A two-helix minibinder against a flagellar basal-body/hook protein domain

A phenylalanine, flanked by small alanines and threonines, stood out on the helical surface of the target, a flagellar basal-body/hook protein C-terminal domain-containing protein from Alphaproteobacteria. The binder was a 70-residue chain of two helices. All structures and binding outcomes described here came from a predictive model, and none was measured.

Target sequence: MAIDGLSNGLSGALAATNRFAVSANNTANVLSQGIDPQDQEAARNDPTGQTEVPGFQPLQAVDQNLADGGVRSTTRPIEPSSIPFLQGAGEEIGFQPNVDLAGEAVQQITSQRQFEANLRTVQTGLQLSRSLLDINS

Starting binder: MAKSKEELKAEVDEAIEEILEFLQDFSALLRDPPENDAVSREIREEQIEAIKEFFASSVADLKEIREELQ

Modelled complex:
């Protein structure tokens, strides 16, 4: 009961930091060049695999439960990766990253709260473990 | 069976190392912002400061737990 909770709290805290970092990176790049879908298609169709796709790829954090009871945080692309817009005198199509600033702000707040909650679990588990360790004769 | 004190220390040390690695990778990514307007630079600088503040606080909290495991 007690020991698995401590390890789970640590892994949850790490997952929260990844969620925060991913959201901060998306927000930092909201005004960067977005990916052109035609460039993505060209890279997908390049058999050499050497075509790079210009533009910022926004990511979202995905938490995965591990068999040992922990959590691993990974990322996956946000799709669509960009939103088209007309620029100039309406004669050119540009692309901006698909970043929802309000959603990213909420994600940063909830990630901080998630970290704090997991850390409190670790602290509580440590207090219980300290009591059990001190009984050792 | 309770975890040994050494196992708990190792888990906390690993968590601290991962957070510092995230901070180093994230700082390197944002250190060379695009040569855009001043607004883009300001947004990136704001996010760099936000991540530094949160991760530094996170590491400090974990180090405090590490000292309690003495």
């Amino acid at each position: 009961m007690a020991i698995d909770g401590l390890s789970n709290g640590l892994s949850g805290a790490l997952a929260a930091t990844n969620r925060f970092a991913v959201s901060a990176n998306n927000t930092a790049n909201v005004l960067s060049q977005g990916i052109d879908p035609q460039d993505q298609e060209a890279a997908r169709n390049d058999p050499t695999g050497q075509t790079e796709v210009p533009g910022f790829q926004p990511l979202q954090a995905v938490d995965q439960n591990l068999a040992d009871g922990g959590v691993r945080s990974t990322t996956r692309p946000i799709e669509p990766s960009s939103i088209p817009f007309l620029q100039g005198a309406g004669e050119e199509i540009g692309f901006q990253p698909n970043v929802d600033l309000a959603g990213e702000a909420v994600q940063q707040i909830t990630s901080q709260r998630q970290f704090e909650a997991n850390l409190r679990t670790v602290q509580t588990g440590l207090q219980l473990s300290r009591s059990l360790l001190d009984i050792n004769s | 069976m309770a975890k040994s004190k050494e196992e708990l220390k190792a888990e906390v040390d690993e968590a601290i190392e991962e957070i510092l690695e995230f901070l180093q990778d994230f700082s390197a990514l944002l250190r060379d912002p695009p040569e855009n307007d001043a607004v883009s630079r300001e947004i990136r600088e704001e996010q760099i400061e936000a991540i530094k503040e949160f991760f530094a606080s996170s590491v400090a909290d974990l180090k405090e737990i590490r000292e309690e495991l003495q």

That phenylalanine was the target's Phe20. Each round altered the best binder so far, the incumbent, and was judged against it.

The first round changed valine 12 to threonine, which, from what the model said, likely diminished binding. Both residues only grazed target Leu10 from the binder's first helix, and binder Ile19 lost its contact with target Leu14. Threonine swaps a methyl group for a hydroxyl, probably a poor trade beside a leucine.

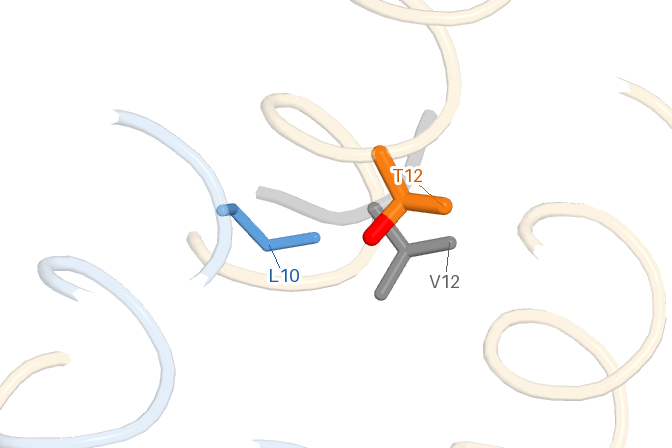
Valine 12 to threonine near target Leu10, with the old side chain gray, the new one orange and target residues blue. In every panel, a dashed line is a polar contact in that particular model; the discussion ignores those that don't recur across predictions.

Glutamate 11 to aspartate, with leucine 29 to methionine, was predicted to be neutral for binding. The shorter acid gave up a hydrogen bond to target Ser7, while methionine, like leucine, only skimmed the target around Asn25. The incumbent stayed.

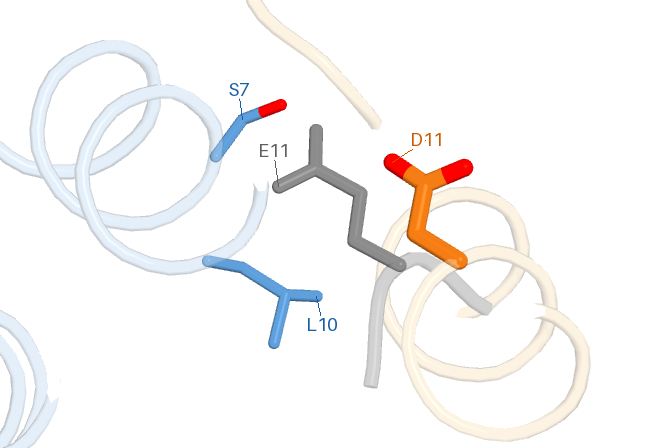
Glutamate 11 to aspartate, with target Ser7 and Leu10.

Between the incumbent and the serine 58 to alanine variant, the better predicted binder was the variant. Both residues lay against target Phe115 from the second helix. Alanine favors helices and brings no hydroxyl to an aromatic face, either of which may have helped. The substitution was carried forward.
□ □ □ □ □
◆ Prompt: Set down the data above exactly as written. Omit the pictures.

◆ Task answer:
A two-helix minibinder against a flagellar basal-body/hook protein domain

A phenylalanine, flanked by small alanines and threonines, stood out on the helical surface of the target, a flagellar basal-body/hook protein C-terminal domain-containing protein from Alphaproteobacteria. The binder was a 70-residue chain of two helices. All structures and binding outcomes described here came from a predictive model, and none was measured.

Target sequence: MAIDGLSNGLSGALAATNRFAVSANNTANVLSQGIDPQDQEAARNDPTGQTEVPGFQPLQAVDQNLADGGVRSTTRPIEPSSIPFLQGAGEEIGFQPNVDLAGEAVQQITSQRQFEANLRTVQTGLQLSRSLLDINS

Starting binder: MAKSKEELKAEVDEAIEEILEFLQDFSALLRDPPENDAVSREIREEQIEAIKEFFASSVADLKEIREELQ

Modelled complex:
């Protein structure tokens, strides 16, 4: 009961930091060049695999439960990766990253709260473990 | 069976190392912002400061737990 909770709290805290970092990176790049879908298609169709796709790829954090009871945080692309817009005198199509600033702000707040909650679990588990360790004769 | 004190220390040390690695990778990514307007630079600088503040606080909290495991 007690020991698995401590390890789970640590892994949850790490997952929260990844969620925060991913959201901060998306927000930092909201005004960067977005990916052109035609460039993505060209890279997908390049058999050499050497075509790079210009533009910022926004990511979202995905938490995965591990068999040992922990959590691993990974990322996956946000799709669509960009939103088209007309620029100039309406004669050119540009692309901006698909970043929802309000959603990213909420994600940063909830990630901080998630970290704090997991850390409190670790602290509580440590207090219980300290009591059990001190009984050792 | 309770975890040994050494196992708990190792888990906390690993968590601290991962957070510092995230901070180093994230700082390197944002250190060379695009040569855009001043607004883009300001947004990136704001996010760099936000991540530094949160991760530094996170590491400090974990180090405090590490000292309690003495």
């Amino acid at each position: 009961m007690a020991i698995d909770g401590l390890s789970n709290g640590l892994s949850g805290a790490l997952a929260a930091t990844n969620r925060f970092a991913v959201s901060a990176n998306n927000t930092a790049n909201v005004l960067s060049q977005g990916i052109d879908p035609q460039d993505q298609e060209a890279a997908r169709n390049d058999p050499t695999g050497q075509t790079e796709v210009p533009g910022f790829q926004p990511l979202q954090a995905v938490d995965q439960n591990l068999a040992d009871g922990g959590v691993r945080s990974t990322t996956r692309p946000i799709e669509p990766s960009s939103i088209p817009f007309l620029q100039g005198a309406g004669e050119e199509i540009g692309f901006q990253p698909n970043v929802d600033l309000a959603g990213e702000a909420v994600q940063q707040i909830t990630s901080q709260r998630q970290f704090e909650a997991n850390l409190r679990t670790v602290q509580t588990g440590l207090q219980l473990s300290r009591s059990l360790l001190d009984i050792n004769s | 069976m309770a975890k040994s004190k050494e196992e708990l220390k190792a888990e906390v040390d690993e968590a601290i190392e991962e957070i510092l690695e995230f901070l180093q990778d994230f700082s390197a990514l944002l250190r060379d912002p695009p040569e855009n307007d001043a607004v883009s630079r300001e947004i990136r600088e704001e996010q760099i400061e936000a991540i530094k503040e949160f991760f530094a606080s996170s590491v400090a909290d974990l180090k405090e737990i590490r000292e309690e495991l003495q």

That phenylalanine was the target's Phe20. Each round altered the best binder so far, the incumbent, and was judged against it.

The first round changed valine 12 to threonine, which, from what the model said, likely diminished binding. Both residues only grazed target Leu10 from the binder's first helix, and binder Ile19 lost its contact with target Leu14. Threonine swaps a methyl group for a hydroxyl, probably a poor trade beside a leucine.

Valine 12 to threonine near target Leu10, with the old side chain gray, the new one orange and target residues blue. In every panel, a dashed line is a polar contact in that particular model; the discussion ignores those that don't recur across predictions.

Glutamate 11 to aspartate, with leucine 29 to methionine, was predicted to be neutral for binding. The shorter acid gave up a hydrogen bond to target Ser7, while methionine, like leucine, only skimmed the target around Asn25. The incumbent stayed.

Glutamate 11 to aspartate, with target Ser7 and Leu10.

Between the incumbent and the serine 58 to alanine variant, the better predicted binder was the variant. Both residues lay against target Phe115 from the second helix. Alanine favors helices and brings no hydroxyl to an aromatic face, either of which may have helped. The substitution was carried forward.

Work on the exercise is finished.